## WHAT YOU HAVE TO DO
Line by line, copy the data below exactly.

## DATA FOR THIS EXERCISE

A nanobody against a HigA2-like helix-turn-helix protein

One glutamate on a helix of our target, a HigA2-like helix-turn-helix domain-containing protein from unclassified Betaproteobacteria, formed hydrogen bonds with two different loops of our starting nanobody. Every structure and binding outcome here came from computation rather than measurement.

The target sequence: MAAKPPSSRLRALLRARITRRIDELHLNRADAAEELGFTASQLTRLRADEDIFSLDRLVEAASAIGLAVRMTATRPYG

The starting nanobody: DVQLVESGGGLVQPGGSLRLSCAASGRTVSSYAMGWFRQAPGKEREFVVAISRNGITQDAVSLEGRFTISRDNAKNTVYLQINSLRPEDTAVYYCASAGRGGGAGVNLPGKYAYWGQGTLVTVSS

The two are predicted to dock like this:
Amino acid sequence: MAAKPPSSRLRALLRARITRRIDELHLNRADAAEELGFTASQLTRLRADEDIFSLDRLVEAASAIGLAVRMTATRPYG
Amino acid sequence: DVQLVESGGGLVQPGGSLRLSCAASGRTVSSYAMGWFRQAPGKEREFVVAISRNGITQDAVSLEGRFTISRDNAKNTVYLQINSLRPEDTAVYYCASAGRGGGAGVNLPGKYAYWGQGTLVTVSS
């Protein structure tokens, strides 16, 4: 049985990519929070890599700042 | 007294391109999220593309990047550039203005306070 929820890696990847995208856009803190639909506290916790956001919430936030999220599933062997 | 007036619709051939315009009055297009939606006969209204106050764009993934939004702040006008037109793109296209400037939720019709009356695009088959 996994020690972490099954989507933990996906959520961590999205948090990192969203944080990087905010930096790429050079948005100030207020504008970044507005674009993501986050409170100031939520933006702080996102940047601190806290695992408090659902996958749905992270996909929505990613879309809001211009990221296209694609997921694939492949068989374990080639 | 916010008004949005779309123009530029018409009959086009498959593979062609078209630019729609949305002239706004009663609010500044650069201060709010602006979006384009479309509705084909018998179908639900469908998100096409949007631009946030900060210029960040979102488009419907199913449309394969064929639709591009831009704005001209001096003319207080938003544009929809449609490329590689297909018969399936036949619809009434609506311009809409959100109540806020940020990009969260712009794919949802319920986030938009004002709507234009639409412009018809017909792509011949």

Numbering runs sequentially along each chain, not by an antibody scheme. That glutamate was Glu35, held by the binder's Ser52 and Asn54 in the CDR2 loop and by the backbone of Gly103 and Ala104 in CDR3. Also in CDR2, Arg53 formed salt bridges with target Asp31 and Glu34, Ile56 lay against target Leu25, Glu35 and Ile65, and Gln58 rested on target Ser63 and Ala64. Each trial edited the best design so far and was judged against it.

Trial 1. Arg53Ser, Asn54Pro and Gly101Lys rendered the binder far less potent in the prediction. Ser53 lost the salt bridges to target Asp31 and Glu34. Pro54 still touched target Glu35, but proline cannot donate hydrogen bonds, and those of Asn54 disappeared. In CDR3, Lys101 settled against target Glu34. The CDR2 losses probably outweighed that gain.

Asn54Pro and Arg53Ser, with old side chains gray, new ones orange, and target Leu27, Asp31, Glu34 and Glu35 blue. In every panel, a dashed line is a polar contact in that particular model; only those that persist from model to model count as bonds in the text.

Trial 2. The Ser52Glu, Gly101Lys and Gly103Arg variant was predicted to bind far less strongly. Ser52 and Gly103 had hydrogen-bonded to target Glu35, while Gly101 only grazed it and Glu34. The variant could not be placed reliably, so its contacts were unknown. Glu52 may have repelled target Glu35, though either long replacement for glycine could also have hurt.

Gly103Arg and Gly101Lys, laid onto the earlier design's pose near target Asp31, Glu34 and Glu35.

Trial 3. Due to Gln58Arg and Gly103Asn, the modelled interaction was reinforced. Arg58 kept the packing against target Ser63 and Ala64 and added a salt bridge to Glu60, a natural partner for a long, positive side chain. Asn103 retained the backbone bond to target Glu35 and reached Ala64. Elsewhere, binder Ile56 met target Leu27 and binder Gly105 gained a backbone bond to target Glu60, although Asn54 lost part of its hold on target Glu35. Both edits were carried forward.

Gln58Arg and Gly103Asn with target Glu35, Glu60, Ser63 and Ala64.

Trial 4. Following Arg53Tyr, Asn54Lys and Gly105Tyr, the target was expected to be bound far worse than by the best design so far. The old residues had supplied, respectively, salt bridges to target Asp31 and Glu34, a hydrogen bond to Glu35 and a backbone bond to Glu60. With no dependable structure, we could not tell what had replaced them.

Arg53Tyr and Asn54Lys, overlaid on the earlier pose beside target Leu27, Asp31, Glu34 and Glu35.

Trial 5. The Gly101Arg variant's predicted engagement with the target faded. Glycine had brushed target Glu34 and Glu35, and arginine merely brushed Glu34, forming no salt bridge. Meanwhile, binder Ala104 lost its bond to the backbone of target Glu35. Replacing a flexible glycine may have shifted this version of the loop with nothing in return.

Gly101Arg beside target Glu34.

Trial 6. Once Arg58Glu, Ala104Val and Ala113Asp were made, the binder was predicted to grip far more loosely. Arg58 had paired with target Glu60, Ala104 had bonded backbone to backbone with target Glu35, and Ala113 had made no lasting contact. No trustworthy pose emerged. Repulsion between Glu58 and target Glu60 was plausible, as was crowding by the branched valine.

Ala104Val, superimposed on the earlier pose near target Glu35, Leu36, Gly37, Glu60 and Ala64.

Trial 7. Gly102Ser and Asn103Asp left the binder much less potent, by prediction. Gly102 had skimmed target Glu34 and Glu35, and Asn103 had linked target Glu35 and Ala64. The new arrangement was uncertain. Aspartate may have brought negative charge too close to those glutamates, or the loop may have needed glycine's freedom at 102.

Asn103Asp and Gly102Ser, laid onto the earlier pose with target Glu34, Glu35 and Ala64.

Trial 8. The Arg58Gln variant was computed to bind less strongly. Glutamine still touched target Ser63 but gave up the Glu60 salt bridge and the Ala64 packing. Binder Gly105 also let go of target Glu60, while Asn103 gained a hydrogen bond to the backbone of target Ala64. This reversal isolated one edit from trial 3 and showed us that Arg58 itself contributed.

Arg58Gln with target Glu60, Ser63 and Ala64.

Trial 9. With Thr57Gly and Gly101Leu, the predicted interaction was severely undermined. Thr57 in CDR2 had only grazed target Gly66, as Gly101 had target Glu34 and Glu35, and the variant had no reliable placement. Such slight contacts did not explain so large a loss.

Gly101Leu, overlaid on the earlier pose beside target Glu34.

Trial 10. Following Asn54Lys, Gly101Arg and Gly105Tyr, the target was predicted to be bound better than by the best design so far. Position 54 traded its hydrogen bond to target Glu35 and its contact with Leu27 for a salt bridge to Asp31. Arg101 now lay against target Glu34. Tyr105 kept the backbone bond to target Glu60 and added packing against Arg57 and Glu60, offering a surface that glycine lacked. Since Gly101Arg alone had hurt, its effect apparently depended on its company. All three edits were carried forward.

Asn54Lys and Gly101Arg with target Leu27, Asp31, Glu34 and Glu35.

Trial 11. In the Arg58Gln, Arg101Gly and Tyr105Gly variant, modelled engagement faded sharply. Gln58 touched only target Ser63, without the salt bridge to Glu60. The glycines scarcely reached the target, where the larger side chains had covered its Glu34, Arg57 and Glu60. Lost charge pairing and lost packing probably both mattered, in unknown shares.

## OUTPUT OF THE EXERCISE
A nanobody against a HigA2-like helix-turn-helix protein

One glutamate on a helix of our target, a HigA2-like helix-turn-helix domain-containing protein from unclassified Betaproteobacteria, formed hydrogen bonds with two different loops of our starting nanobody. Every structure and binding outcome here came from computation rather than measurement.

The target sequence: MAAKPPSSRLRALLRARITRRIDELHLNRADAAEELGFTASQLTRLRADEDIFSLDRLVEAASAIGLAVRMTATRPYG

The starting nanobody: DVQLVESGGGLVQPGGSLRLSCAASGRTVSSYAMGWFRQAPGKEREFVVAISRNGITQDAVSLEGRFTISRDNAKNTVYLQINSLRPEDTAVYYCASAGRGGGAGVNLPGKYAYWGQGTLVTVSS

The two are predicted to dock like this:
Amino acid sequence: MAAKPPSSRLRALLRARITRRIDELHLNRADAAEELGFTASQLTRLRADEDIFSLDRLVEAASAIGLAVRMTATRPYG
Amino acid sequence: DVQLVESGGGLVQPGGSLRLSCAASGRTVSSYAMGWFRQAPGKEREFVVAISRNGITQDAVSLEGRFTISRDNAKNTVYLQINSLRPEDTAVYYCASAGRGGGAGVNLPGKYAYWGQGTLVTVSS
């Protein structure tokens, strides 16, 4: 049985990519929070890599700042 | 007294391109999220593309990047550039203005306070 929820890696990847995208856009803190639909506290916790956001919430936030999220599933062997 | 007036619709051939315009009055297009939606006969209204106050764009993934939004702040006008037109793109296209400037939720019709009356695009088959 996994020690972490099954989507933990996906959520961590999205948090990192969203944080990087905010930096790429050079948005100030207020504008970044507005674009993501986050409170100031939520933006702080996102940047601190806290695992408090659902996958749905992270996909929505990613879309809001211009990221296209694609997921694939492949068989374990080639 | 916010008004949005779309123009530029018409009959086009498959593979062609078209630019729609949305002239706004009663609010500044650069201060709010602006979006384009479309509705084909018998179908639900469908998100096409949007631009946030900060210029960040979102488009419907199913449309394969064929639709591009831009704005001209001096003319207080938003544009929809449609490329590689297909018969399936036949619809009434609506311009809409959100109540806020940020990009969260712009794919949802319920986030938009004002709507234009639409412009018809017909792509011949």

Numbering runs sequentially along each chain, not by an antibody scheme. That glutamate was Glu35, held by the binder's Ser52 and Asn54 in the CDR2 loop and by the backbone of Gly103 and Ala104 in CDR3. Also in CDR2, Arg53 formed salt bridges with target Asp31 and Glu34, Ile56 lay against target Leu25, Glu35 and Ile65, and Gln58 rested on target Ser63 and Ala64. Each trial edited the best design so far and was judged against it.

Trial 1. Arg53Ser, Asn54Pro and Gly101Lys rendered the binder far less potent in the prediction. Ser53 lost the salt bridges to target Asp31 and Glu34. Pro54 still touched target Glu35, but proline cannot donate hydrogen bonds, and those of Asn54 disappeared. In CDR3, Lys101 settled against target Glu34. The CDR2 losses probably outweighed that gain.

Asn54Pro and Arg53Ser, with old side chains gray, new ones orange, and target Leu27, Asp31, Glu34 and Glu35 blue. In every panel, a dashed line is a polar contact in that particular model; only those that persist from model to model count as bonds in the text.

Trial 2. The Ser52Glu, Gly101Lys and Gly103Arg variant was predicted to bind far less strongly. Ser52 and Gly103 had hydrogen-bonded to target Glu35, while Gly101 only grazed it and Glu34. The variant could not be placed reliably, so its contacts were unknown. Glu52 may have repelled target Glu35, though either long replacement for glycine could also have hurt.

Gly103Arg and Gly101Lys, laid onto the earlier design's pose near target Asp31, Glu34 and Glu35.

Trial 3. Due to Gln58Arg and Gly103Asn, the modelled interaction was reinforced. Arg58 kept the packing against target Ser63 and Ala64 and added a salt bridge to Glu60, a natural partner for a long, positive side chain. Asn103 retained the backbone bond to target Glu35 and reached Ala64. Elsewhere, binder Ile56 met target Leu27 and binder Gly105 gained a backbone bond to target Glu60, although Asn54 lost part of its hold on target Glu35. Both edits were carried forward.

Gln58Arg and Gly103Asn with target Glu35, Glu60, Ser63 and Ala64.

Trial 4. Following Arg53Tyr, Asn54Lys and Gly105Tyr, the target was expected to be bound far worse than by the best design so far. The old residues had supplied, respectively, salt bridges to target Asp31 and Glu34, a hydrogen bond to Glu35 and a backbone bond to Glu60. With no dependable structure, we could not tell what had replaced them.

Arg53Tyr and Asn54Lys, overlaid on the earlier pose beside target Leu27, Asp31, Glu34 and Glu35.

Trial 5. The Gly101Arg variant's predicted engagement with the target faded. Glycine had brushed target Glu34 and Glu35, and arginine merely brushed Glu34, forming no salt bridge. Meanwhile, binder Ala104 lost its bond to the backbone of target Glu35. Replacing a flexible glycine may have shifted this version of the loop with nothing in return.

Gly101Arg beside target Glu34.

Trial 6. Once Arg58Glu, Ala104Val and Ala113Asp were made, the binder was predicted to grip far more loosely. Arg58 had paired with target Glu60, Ala104 had bonded backbone to backbone with target Glu35, and Ala113 had made no lasting contact. No trustworthy pose emerged. Repulsion between Glu58 and target Glu60 was plausible, as was crowding by the branched valine.

Ala104Val, superimposed on the earlier pose near target Glu35, Leu36, Gly37, Glu60 and Ala64.

Trial 7. Gly102Ser and Asn103Asp left the binder much less potent, by prediction. Gly102 had skimmed target Glu34 and Glu35, and Asn103 had linked target Glu35 and Ala64. The new arrangement was uncertain. Aspartate may have brought negative charge too close to those glutamates, or the loop may have needed glycine's freedom at 102.

Asn103Asp and Gly102Ser, laid onto the earlier pose with target Glu34, Glu35 and Ala64.

Trial 8. The Arg58Gln variant was computed to bind less strongly. Glutamine still touched target Ser63 but gave up the Glu60 salt bridge and the Ala64 packing. Binder Gly105 also let go of target Glu60, while Asn103 gained a hydrogen bond to the backbone of target Ala64. This reversal isolated one edit from trial 3 and showed us that Arg58 itself contributed.

Arg58Gln with target Glu60, Ser63 and Ala64.

Trial 9. With Thr57Gly and Gly101Leu, the predicted interaction was severely undermined. Thr57 in CDR2 had only grazed target Gly66, as Gly101 had target Glu34 and Glu35, and the variant had no reliable placement. Such slight contacts did not explain so large a loss.

Gly101Leu, overlaid on the earlier pose beside target Glu34.

Trial 10. Following Asn54Lys, Gly101Arg and Gly105Tyr, the target was predicted to be bound better than by the best design so far. Position 54 traded its hydrogen bond to target Glu35 and its contact with Leu27 for a salt bridge to Asp31. Arg101 now lay against target Glu34. Tyr105 kept the backbone bond to target Glu60 and added packing against Arg57 and Glu60, offering a surface that glycine lacked. Since Gly101Arg alone had hurt, its effect apparently depended on its company. All three edits were carried forward.

Asn54Lys and Gly101Arg with target Leu27, Asp31, Glu34 and Glu35.

Trial 11. In the Arg58Gln, Arg101Gly and Tyr105Gly variant, modelled engagement faded sharply. Gln58 touched only target Ser63, without the salt bridge to Glu60. The glycines scarcely reached the target, where the larger side chains had covered its Glu34, Arg57 and Glu60. Lost charge pairing and lost packing probably both mattered, in unknown shares.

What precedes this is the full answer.